Di Bandara Narita, semua orang pulang ke rumah masing-masing. Saya menghubungi Asamura-kun dan memutuskan tempat untuk bertemu. Kami naik kereta dan duduk bersebelahan. Kami kemudian saling bercerita tentang perjalanan kami. Yang menyenangkan, yang menegangkan… dan betapa indahnya matahari terbenam yang kami saksikan bersama di jembatan gantung. Saat matahari terbenam, itu menyinari cakrawala untuk menciptakan kilau putih yang indah, mewarnai laut biru dengan warna ungu tua. Dan saat warna laut berubah, kami menatapnya, hangat dalam pelukan satu sama lain.
Tapi karena kami berdua lelah dari perjalanan kami, kami mulai berbicara lebih sedikit, dan aku tidak tahu lagi apa yang dia katakan di beberapa titik. Dengan AC yang menciptakan suhu yang nyaman di dalam kereta, saya mulai melamun dan menjadi semakin mengantuk. Bahu kiriku bersandar di bahu kanannya, membiarkanku merasakan kehangatannya. Dan semua ini terasa sangat menghibur sehingga saya tidak bisa melawan rasa kantuk saya—sampai saya terguncang dengan lembut dan terbangun.
“Di sini.”
“Ah maaf.”
Saya sedikit panik dan mengambil koper saya, hanya untuk hampir jatuh. Jika Asamura-kun tidak mendukungku, aku mungkin akan mendarat dengan muka terlebih dahulu di depan pintu. Wajahku merah padam saat aku menarik koperku. Benar-benar kesalahan. Dan aku bahkan tidur sambil bersandar di bahunya sepanjang waktu.
Saat kami melangkah keluar dari gerbang tiket di stasiun Shibuya, langit sudah gelap. Pada hari Sabtu yang biasa ini, stasiun kereta api dan sekitarnya dipenuhi orang di mana-mana. Banyak orang pasti keluar untuk bersenang-senang sekarang. Dan sementara kami mencoba yang terbaik untuk menghindari mereka, Asamura-kun dan aku berjalan pulang ke rumah.

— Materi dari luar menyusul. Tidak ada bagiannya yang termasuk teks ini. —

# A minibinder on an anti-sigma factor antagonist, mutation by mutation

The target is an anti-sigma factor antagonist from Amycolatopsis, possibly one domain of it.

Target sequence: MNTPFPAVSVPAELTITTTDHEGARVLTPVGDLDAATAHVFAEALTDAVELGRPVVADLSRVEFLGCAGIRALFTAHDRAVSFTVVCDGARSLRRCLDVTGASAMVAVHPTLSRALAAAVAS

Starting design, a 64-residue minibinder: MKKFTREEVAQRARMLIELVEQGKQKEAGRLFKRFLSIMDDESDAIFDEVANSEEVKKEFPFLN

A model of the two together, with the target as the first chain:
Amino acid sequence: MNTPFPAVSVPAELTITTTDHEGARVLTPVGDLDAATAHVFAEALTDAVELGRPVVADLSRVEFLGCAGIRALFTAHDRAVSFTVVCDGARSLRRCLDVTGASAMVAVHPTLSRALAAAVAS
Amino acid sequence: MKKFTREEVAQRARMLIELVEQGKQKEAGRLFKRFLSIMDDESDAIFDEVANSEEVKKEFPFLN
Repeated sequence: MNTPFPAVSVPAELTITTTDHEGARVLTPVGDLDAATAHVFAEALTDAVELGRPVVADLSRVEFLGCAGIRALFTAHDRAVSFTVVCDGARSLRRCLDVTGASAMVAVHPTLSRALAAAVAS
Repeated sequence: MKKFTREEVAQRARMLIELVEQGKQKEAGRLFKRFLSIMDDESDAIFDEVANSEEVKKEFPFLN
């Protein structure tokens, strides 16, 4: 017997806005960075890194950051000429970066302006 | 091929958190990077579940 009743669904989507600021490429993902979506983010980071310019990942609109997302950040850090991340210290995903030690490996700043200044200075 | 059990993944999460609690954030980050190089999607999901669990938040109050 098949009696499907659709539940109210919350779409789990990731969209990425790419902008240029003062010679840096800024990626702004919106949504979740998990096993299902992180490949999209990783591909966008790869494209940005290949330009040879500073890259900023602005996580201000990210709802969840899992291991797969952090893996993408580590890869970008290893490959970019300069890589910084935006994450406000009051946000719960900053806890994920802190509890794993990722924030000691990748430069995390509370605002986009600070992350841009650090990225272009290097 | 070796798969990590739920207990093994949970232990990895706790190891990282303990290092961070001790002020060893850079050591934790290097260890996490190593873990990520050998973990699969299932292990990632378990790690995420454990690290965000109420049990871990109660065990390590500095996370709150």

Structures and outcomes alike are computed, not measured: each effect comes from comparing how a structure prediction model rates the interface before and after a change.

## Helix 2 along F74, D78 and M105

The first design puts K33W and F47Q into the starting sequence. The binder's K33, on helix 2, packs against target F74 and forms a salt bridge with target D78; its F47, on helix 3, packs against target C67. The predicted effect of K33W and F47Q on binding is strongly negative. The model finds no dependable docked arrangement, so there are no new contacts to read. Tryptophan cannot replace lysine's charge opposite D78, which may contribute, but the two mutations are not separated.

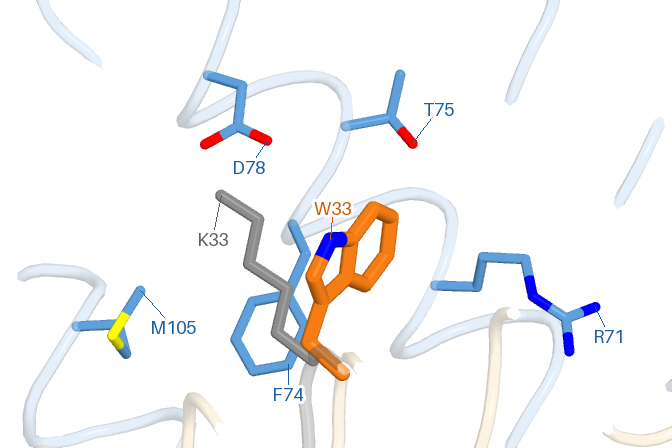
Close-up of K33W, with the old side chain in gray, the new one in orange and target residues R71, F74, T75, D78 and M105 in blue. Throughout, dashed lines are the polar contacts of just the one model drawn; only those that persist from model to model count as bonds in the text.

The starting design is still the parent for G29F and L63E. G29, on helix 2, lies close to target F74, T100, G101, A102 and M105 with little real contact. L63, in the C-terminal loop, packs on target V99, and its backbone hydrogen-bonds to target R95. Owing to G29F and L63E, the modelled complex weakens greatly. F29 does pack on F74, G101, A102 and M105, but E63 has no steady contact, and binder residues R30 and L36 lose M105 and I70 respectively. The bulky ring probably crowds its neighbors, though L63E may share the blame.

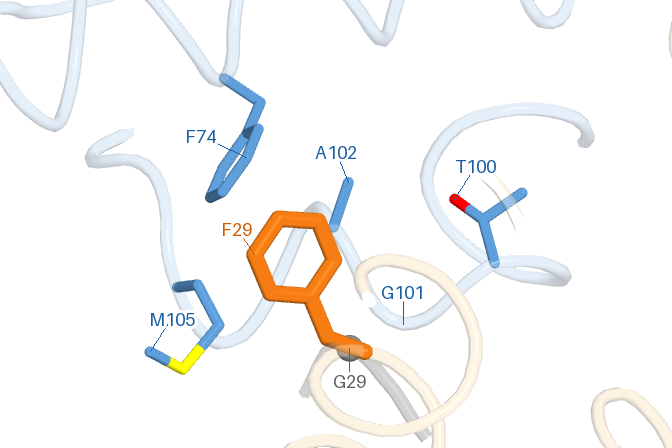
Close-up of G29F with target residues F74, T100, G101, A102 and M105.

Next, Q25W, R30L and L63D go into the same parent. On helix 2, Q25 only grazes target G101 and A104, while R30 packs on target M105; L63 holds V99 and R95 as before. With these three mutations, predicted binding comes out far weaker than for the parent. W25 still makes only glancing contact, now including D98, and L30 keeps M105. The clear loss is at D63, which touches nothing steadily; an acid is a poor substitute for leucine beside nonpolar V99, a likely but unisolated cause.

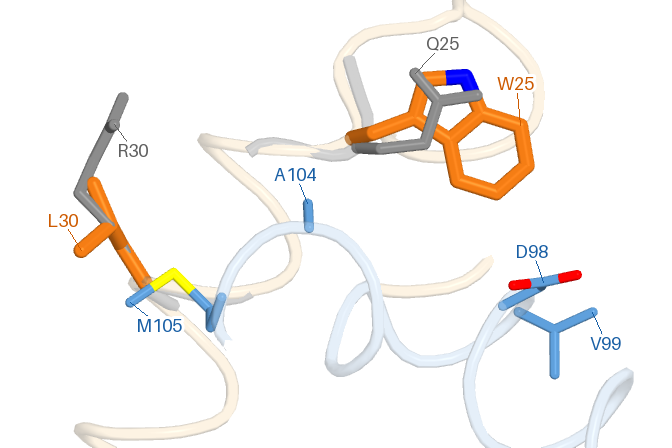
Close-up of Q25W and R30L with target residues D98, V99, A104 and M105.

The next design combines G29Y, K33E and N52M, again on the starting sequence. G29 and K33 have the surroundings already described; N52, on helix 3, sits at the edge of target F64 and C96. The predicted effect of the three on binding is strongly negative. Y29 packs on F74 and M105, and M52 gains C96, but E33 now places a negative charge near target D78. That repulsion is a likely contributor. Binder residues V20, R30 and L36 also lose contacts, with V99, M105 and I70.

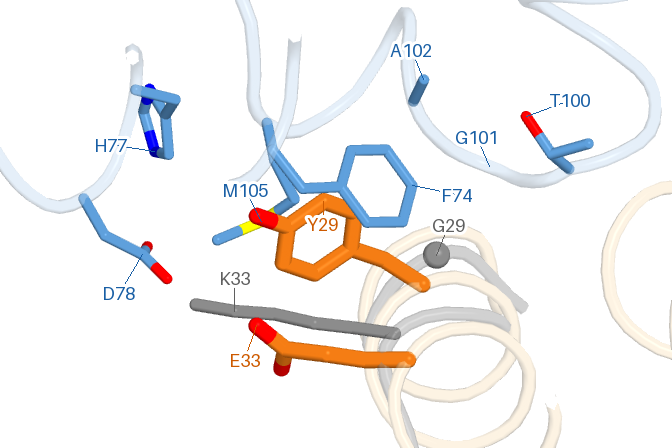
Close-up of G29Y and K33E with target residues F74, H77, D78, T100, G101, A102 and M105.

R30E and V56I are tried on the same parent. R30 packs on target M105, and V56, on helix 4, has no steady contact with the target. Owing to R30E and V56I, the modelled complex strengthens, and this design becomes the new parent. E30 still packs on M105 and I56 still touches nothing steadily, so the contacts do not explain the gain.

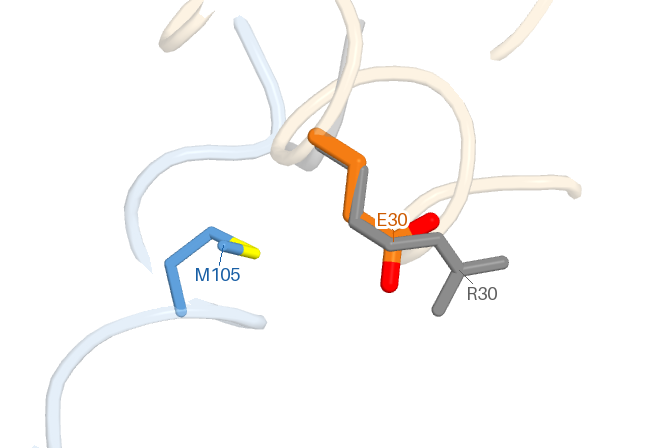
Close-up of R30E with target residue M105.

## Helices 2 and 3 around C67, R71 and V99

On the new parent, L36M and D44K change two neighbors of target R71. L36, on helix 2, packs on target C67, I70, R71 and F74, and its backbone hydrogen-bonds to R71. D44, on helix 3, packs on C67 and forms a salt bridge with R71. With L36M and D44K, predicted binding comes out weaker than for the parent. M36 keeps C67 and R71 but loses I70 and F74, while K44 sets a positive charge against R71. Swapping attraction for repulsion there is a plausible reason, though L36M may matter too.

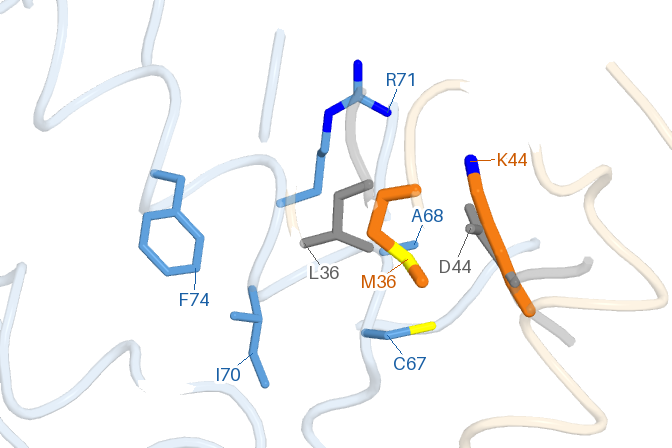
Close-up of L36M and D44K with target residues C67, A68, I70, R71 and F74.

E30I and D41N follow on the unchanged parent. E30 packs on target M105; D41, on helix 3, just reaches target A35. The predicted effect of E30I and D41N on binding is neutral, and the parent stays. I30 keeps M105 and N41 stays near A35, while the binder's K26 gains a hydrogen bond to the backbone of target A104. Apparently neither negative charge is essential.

Selama waktu itu, saya ingat sekali lagi bahwa saya tidur di sebelahnya tanpa peduli pada dunia, dan saya merasakan darah mengalir deras ke kepala saya. Aku merasa sangat berkeringat tiba-tiba. Ketika kami harus berganti kereta dan dia membangunkan saya, dia pasti melihat wajah tidur saya. Dan saya pikir saya bahkan memiliki air liur yang menempel di sisi mulut saya saat itu. Aku tidak berpikir dia akan menatapku, tapi aku juga tidak berpikir aku akan seceroboh ini… Aku bahkan tidak bisa melihatnya lagi. Kemudian lagi, kami kembali ke rumah yang sama, sehingga banyak hal yang mungkin mustahil.
“Kita pulang, ya?”
“Tentu saja. Aku lelah, tapi itu menyenangkan.”
“Kamu benar.”
Kami saling memandang dan tersenyum. Kami benar-benar pulang… ke tempat kami menghabiskan hari-hari kami. Bersama-sama, kami melangkah melewati pintu masuk. Ayah tiri harus libur hari ini, dan pekerjaan Ibu belum dimulai, jadi mereka berdua akan menyambut kita pulang. Mereka akan menyambut kami dan menyambut kami kembali saat kami kembali. Selama beberapa hari terakhir kami pergi, Asamura-kun dan aku semakin dekat. Kami cukup dekat untuk berdiri bersebelahan, tapi celah kecil itu pun telah menghilang. Karena kita telah memutuskan bahwa kita akan menjadi seperti yang kita inginkan.
“Kami pulang, Bu, Ayah.”
Kami berbicara pada saat yang sama, dan gantungan kunci Merlion yang tergantung dari koper kami berguncang bersamaan saat kami melakukannya.